- Born: May 20, 1990 (age 35) Ithaca, New York
- Education: Utah Valley University; Brookfield High School (class of 2008);
- Occupation: YouTube personality
- Years active: 2009–present
- Height: 6 ft 2 in (188 cm)
- Relatives: Jaclyn Hales (sister)

YouTube information
- Channels: LAHWF; Andrew Hales;
- Genres: Pranks, vlogs, interviews
- Website: lahwf.me

= Andrew Hales =

American YouTube personality and vlogger (born 1990)

Andrew Gerald Hales (born May 20, 1990) is an American YouTube personality and vlogger known for his channel LAHWF, which has videos consisting of pranks/social experiments and interviews.

== Early life ==
Hales was born on May 20, 1990, in Ithaca, New York in a Mormon family but no longer practices the religion. His father, as a pharmaceutical salesman, moved their family from New York to New Hampshire and then to Bountiful, Utah. Although he grew up in multiple places, he calls Utah his home state. He also lived in Brookfield, Connecticut for a large part of his life and graduated Brookfield High School class of 2008 prior to attending Utah Valley University for 3 years.

== YouTube ==
Hales started filming videos for his channel at UVU, but had to leave and go to other places such as BYU because people started to recognize him. He has filmed videos around the globe as well as places around the United States, such as New York, Los Angeles, Colorado, Idaho, Miami, London, Rome, Amsterdam, and Chengdu in China. He paid for school using money earned from his videos.

=== LAHWF ===
LAHWF, the name of Hales's YouTube channel, stands for "losing all hope was freedom," a quote from the 1999 film Fight Club.
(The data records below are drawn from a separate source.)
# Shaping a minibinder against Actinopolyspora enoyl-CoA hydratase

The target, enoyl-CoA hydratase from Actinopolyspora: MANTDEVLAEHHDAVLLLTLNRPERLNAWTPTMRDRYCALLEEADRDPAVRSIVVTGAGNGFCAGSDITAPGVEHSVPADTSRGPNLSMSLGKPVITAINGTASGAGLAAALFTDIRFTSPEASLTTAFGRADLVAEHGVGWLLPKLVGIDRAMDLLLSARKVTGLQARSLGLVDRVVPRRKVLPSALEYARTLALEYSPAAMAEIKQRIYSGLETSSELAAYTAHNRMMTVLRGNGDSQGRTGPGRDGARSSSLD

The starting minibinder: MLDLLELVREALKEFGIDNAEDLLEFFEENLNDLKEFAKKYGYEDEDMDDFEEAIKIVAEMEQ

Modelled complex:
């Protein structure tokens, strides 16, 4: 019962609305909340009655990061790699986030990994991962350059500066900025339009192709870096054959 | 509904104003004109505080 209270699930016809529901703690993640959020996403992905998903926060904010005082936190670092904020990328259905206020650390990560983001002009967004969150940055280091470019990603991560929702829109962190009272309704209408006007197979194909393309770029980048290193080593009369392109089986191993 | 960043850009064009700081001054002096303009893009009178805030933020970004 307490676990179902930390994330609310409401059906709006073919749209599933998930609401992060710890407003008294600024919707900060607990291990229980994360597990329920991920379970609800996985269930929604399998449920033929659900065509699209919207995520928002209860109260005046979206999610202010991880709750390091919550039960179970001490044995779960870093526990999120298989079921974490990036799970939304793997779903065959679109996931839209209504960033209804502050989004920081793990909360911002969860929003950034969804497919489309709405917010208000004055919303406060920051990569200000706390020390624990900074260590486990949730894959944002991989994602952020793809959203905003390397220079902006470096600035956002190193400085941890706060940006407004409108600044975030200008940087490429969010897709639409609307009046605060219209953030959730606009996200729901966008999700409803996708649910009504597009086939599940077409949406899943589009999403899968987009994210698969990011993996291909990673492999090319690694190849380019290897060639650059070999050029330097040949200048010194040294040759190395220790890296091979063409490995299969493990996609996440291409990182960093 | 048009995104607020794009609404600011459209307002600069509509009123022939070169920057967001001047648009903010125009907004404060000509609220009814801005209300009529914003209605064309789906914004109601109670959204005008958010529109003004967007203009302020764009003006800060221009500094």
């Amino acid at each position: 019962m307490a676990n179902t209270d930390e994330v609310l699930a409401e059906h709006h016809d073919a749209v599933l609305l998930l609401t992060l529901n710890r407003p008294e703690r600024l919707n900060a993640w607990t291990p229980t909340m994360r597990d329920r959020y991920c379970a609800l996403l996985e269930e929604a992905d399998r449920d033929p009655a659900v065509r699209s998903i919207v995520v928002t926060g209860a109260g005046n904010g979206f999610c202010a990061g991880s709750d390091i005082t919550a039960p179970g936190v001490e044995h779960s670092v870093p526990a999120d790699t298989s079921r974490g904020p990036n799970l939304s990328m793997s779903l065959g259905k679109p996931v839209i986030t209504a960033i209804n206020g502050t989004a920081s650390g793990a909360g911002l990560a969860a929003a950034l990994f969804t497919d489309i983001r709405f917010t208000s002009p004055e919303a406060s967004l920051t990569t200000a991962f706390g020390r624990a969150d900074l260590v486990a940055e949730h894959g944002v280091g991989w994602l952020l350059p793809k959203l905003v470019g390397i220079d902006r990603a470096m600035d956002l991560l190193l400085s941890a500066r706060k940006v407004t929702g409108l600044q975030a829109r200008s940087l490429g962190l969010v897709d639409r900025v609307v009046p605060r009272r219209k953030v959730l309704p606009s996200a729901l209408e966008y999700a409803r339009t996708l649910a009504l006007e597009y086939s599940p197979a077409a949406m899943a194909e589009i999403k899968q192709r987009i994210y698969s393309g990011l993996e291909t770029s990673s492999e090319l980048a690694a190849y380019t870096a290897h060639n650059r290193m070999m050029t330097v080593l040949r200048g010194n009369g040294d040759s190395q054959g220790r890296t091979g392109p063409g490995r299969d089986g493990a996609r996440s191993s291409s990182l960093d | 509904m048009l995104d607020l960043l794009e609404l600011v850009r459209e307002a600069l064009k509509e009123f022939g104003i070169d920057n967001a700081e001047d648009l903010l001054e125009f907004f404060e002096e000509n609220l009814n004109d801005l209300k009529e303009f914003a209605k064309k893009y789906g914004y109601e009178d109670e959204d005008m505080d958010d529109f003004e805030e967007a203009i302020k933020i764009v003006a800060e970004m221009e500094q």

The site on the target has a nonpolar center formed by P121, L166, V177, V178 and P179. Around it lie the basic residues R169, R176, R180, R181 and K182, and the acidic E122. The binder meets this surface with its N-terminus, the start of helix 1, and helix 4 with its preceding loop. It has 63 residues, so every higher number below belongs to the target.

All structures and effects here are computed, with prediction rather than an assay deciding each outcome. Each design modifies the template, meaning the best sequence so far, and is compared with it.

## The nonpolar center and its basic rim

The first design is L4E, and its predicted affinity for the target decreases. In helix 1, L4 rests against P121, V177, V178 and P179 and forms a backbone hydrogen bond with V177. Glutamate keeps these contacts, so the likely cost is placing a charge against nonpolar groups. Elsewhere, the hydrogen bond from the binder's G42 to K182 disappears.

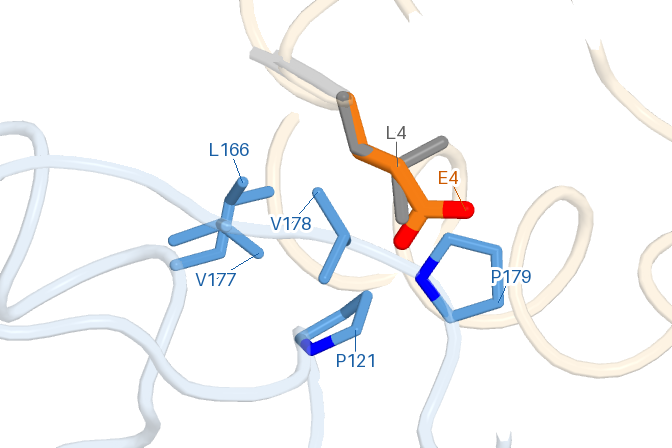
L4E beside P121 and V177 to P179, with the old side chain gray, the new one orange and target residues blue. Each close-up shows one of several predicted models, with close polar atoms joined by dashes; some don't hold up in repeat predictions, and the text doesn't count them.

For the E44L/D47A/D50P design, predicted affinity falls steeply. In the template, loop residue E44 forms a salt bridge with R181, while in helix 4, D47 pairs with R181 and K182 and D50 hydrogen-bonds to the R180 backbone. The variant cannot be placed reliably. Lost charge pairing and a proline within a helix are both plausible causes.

=== "Holding People's Hand" ===
Hales as a part of UVU students filmed a video where he went to random people who are walking by and tried to awkwardly hold their hands, this original prank idea was released on June 11, 2012, and went viral. The second part of this video which Hales was on a family vacation, filmed in Lake George, New York featuring his sister Jaclyn and was released on July 22, 2012.

=== Macklemore Look-alike ===
On October 28, 2013, Hales released a video which was recorded during Macklemore & Ryan Lewis's tour stop at Utah's Maverik Center where he wears a hoodie and sunglasses and pretends to be Macklemore and starts pranking people. Later on, Macklemore reacted to this prank on Twitter.

=== "Acting Out The Notebook with Girls" ===
In February 2015, Hales released a video recorded at the USC, in which he acted out the famous kissing scene from the Notebook with random participants. The girl who first showed up in the video, later appeared in the extras from his 2016 video, "What are you guys talking about?" in which he returned to USC.

=== Chatting With ===
In 2017, Hales began a series of interview videos titled, "Chatting With". Episodes have featured internet personalities, young millionaires, a Sasquatch witness, a survivor of the Columbine shooting, a supporter of the Voluntary Human Extinction Movement, and many others.

== Adderall ==
Hales has talked about how he was diagnosed with ADD many times and released a documentary video about Adderall on August 8, 2016. He mentioned he was prescribed Adderall about 6 months before he started his channel and said he has never seen the doctor who diagnosed him with ADD again. He also said that Adderall is the reason behind all his videos, but mentioned he doesn't want to talk about the subject because he doesn't take treatment any more.